A least cost transition to the future network through optimised demand management and planning (259)
Apart from optimisation techniques involved in solving load flow equations, and the occasional optimal placement of distribution line regulators, modern optimisation techniques are rarely used in distribution planning. This may have been appropriate in the past when networks were simpler, but in the modern and emerging power system uncertainties are multiplying. These uncertainties consist in varying uptake scenarios of photovoltaics, electric vehicles and customer based battery systems, and also in variations of demand management uptake rates, project execution timing and fundamental economic activity – to name a few. These complexities compound to ensure that it is very likely, given finite planning time and resources, that optimum least cost solutions and work plans are not discovered.

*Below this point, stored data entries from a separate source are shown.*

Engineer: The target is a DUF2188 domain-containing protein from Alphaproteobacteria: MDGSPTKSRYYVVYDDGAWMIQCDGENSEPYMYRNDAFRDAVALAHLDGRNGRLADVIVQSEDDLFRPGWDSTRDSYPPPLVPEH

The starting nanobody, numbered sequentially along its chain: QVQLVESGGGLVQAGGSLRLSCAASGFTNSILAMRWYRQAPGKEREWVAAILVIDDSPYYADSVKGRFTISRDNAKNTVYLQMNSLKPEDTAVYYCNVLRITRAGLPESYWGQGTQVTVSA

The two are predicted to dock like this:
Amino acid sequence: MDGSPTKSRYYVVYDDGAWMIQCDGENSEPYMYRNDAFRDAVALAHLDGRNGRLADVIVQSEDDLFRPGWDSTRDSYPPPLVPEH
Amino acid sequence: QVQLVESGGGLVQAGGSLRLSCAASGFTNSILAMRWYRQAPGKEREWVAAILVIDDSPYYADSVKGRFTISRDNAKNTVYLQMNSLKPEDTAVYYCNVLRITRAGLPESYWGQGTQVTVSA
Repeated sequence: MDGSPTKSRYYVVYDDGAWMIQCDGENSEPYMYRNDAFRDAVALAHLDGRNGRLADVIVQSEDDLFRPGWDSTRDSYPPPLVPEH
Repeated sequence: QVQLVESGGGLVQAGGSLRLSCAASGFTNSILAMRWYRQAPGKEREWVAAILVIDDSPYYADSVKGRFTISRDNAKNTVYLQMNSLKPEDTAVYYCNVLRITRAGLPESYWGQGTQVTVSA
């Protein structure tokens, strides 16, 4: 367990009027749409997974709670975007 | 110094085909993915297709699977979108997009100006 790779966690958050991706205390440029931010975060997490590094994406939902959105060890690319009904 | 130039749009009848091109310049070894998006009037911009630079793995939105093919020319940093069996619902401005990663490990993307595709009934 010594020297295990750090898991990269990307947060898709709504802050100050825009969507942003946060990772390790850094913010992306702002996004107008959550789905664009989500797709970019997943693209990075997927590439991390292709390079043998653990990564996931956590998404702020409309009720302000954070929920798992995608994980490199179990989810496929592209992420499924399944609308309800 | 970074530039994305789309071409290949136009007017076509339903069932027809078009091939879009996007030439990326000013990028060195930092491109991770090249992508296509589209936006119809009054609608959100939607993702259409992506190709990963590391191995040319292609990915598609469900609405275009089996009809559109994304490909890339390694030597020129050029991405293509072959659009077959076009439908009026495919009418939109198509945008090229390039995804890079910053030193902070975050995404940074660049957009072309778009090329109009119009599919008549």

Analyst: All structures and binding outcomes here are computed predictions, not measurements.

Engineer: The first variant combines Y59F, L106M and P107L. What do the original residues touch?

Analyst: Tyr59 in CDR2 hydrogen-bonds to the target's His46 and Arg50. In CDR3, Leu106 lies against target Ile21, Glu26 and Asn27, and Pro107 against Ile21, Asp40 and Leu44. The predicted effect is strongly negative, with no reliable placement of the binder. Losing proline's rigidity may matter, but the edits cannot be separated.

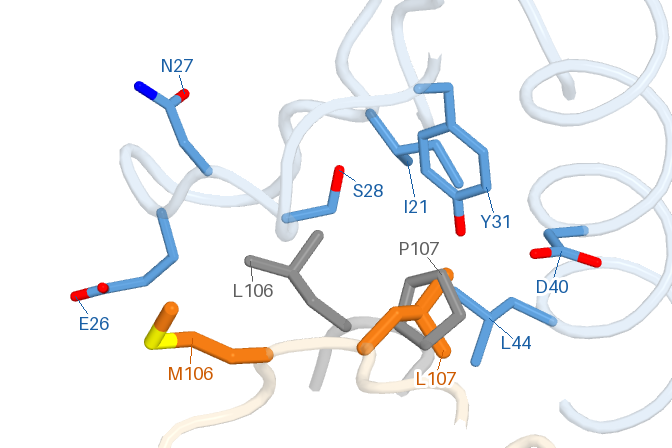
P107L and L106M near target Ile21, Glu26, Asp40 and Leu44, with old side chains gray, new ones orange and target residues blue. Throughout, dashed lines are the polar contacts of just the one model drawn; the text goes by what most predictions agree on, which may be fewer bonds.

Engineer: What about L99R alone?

This paper will demonstrate a new methodology for optimised planning to solve this problem. It will first present a recently created optimised demand management program called Optimised Incremental Pricing (OIP)1 which is currently being implemented within Energy Queensland. This example is a specific case of a more generalised optimisation solution which will be outlined and demonstrated. This solution will consist of a risk-optimisation approach, where solutions, constraints, loads / generation and consequences are all represented stochastically. In other words, these fundamental quantities will be represented as random variables rather than singular projected values which don’t describe inherent uncertainty.
Using Monte Carlo analysis, these variables will be balanced and optimised to determine the least risk (and therefore least cost) solution program over all possible future histories, therefore discovering the most robust solutions in the presence of risk and uncertainty. This system will also enable the balancing between high certainty traditional augmentation and less certain customer partnered solutions (i.e. demand management initiatives).
- A. Thomas, "Optimal incremental pricing methodology for valuing demand management incentives," 2016 Australasian Universities Power Engineering Conference (AUPEC), Brisbane, QLD, 2016, pp. 1-6.